A machine that finds planets the way pharma finds drug candidates: scan millions, confirm a handful.
That is what Princeton's T16 team built. Their pipeline chewed through 83,717,159 light curves from NASA's Transiting Exoplanet Survey Satellite — TESS, the space telescope that watches stars for the dimming that signals a planet crossing in front — and surfaced 11,554 planet candidates in a single systematic pass. More than double the known TESS catalog. Then they used telescope time on the 6.5-meter Magellan telescope to confirm exactly one.
The ratio is the story.
TESS has accumulated roughly 7,800 planet candidates over its mission, of which approximately 760 had been confirmed as of March 2026 — a historical confirmation rate of about 9.7 percent. The T16 catalog, in one contribution, added more candidates than the entire confirmed population. The bottleneck is not detection. It is radial velocity follow-up: the method astronomers use to measure the wobble a planet induces in its host star. That requires a high-resolution spectrograph on a large telescope, and telescope time is a finite, oversubscribed resource. The T16 team used Magellan's PFS spectrograph to confirm one target, TIC 183374187, a metal-poor thick-disk star hosting a hot Jupiter. They chose it carefully: you confirm one, demonstrate the pipeline works, and hand the rest of the list to a community that does not have enough telescope time to work through it.
The comparison to pharma is not metaphorical.

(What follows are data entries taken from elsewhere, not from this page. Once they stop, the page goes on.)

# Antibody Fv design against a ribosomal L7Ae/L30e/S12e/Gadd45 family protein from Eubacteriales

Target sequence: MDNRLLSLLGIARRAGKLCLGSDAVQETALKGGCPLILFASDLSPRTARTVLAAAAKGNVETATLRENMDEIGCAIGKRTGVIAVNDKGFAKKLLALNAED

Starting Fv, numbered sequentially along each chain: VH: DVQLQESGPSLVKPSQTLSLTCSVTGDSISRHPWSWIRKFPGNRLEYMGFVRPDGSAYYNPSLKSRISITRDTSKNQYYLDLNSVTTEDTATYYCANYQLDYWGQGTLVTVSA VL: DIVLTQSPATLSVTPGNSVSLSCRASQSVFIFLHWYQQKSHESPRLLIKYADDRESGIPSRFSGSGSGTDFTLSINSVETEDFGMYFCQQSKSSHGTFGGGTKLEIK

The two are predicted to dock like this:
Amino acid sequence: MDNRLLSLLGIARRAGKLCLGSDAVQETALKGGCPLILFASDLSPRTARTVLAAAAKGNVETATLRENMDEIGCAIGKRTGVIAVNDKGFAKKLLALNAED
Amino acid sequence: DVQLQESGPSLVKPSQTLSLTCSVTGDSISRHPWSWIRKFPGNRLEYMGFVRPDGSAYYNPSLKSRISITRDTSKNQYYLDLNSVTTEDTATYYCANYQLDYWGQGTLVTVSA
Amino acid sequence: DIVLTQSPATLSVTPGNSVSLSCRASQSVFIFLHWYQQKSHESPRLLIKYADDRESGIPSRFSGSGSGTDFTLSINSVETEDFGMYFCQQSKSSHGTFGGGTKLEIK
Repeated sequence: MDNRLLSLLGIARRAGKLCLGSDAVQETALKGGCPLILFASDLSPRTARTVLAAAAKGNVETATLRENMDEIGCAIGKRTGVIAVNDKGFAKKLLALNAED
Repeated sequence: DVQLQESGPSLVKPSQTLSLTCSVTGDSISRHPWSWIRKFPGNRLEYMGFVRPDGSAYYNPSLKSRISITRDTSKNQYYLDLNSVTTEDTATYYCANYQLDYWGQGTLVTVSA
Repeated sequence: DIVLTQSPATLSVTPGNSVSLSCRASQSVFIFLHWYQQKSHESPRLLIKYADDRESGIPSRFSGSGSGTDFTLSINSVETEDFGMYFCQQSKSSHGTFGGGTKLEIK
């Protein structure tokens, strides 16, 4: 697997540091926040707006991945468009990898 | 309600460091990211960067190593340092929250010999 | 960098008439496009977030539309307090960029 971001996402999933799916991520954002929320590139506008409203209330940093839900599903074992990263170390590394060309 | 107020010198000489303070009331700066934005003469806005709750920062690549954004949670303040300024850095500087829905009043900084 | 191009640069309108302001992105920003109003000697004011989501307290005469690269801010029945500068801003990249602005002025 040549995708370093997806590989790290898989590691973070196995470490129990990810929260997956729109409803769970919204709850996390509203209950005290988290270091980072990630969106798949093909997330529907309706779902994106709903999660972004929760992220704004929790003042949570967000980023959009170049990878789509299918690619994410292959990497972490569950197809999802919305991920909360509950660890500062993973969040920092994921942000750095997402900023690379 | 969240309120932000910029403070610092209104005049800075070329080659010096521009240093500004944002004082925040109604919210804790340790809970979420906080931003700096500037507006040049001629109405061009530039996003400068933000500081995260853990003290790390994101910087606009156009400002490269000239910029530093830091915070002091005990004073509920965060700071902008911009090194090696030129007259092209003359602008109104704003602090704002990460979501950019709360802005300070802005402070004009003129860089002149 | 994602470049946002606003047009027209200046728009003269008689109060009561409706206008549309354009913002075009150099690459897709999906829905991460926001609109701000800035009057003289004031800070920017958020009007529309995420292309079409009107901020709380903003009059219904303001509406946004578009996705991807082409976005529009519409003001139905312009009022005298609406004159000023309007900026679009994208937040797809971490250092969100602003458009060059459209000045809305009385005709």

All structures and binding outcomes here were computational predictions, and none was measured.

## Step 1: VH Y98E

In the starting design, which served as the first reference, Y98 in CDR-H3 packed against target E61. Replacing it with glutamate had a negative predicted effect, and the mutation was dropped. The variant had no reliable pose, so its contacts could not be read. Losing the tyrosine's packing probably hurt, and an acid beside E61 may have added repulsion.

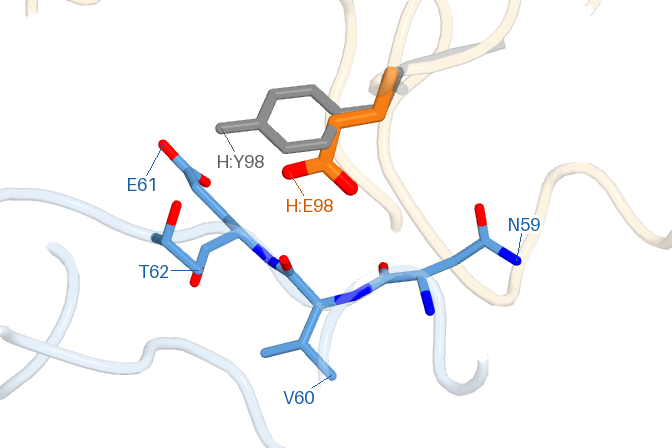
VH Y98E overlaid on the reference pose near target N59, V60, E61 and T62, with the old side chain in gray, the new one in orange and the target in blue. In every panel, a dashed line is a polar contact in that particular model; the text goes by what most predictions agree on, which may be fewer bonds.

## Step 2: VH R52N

Drug discovery works the same way: screen millions of compounds, push a handful through validation. Screening is fast. Clinical trials are slow and expensive and do not scale with the library size. Exoplanet astronomy has arrived at the same inflection point. T16 processed 83.7 million light curves using machine learning-assisted transit searches, turning what used to require teams of astronomers years of focused staring into a semi-automated pipeline running on data already collected. The detrending and systematics-correction across the full TESS Cycle 1 dataset — removing instrumental noise and stellar variability to expose transit signals underneath — is genuinely difficult signal processing. The results demonstrate it works.
The ExoNet paper, published independently by a separate team, frames the same bottleneck from the other side: a multimodal deep learning system that vets TESS candidates with 86.3 percent accuracy, identifying 1,754 high-confidence signals out of 4,720 unconfirmed candidates, including 52 in the habitable zone and six Earth-sized candidates below 1.6 Earth radii. TOI-5728.01 and TOI-6716.01 emerge as the most Earth-like unconfirmed targets. T16 finds candidates at scale. ExoNet triages them for follow-up priority. Together they describe an astronomical community that can produce candidate planets much faster than it can confirm them.
The practical consequence is that the T16 catalog is a target list more than a planet list. The 11,554 candidates are signals. Some fraction are real planets. Most will sit as candidates indefinitely because there is not enough radial velocity telescope time to work through the queue. Doubling the catalog does not mean doubling the confirmed planets unless the confirmation infrastructure scales with it. It has not.
What the team has built is a planet-finding machine. What they have handed the community is a very long to-do list. Whether that list gets worked through in the next decade or the next generation depends on how many radial velocity telescopes the field is willing to build, buy, or borrow. As of now, that number has not changed.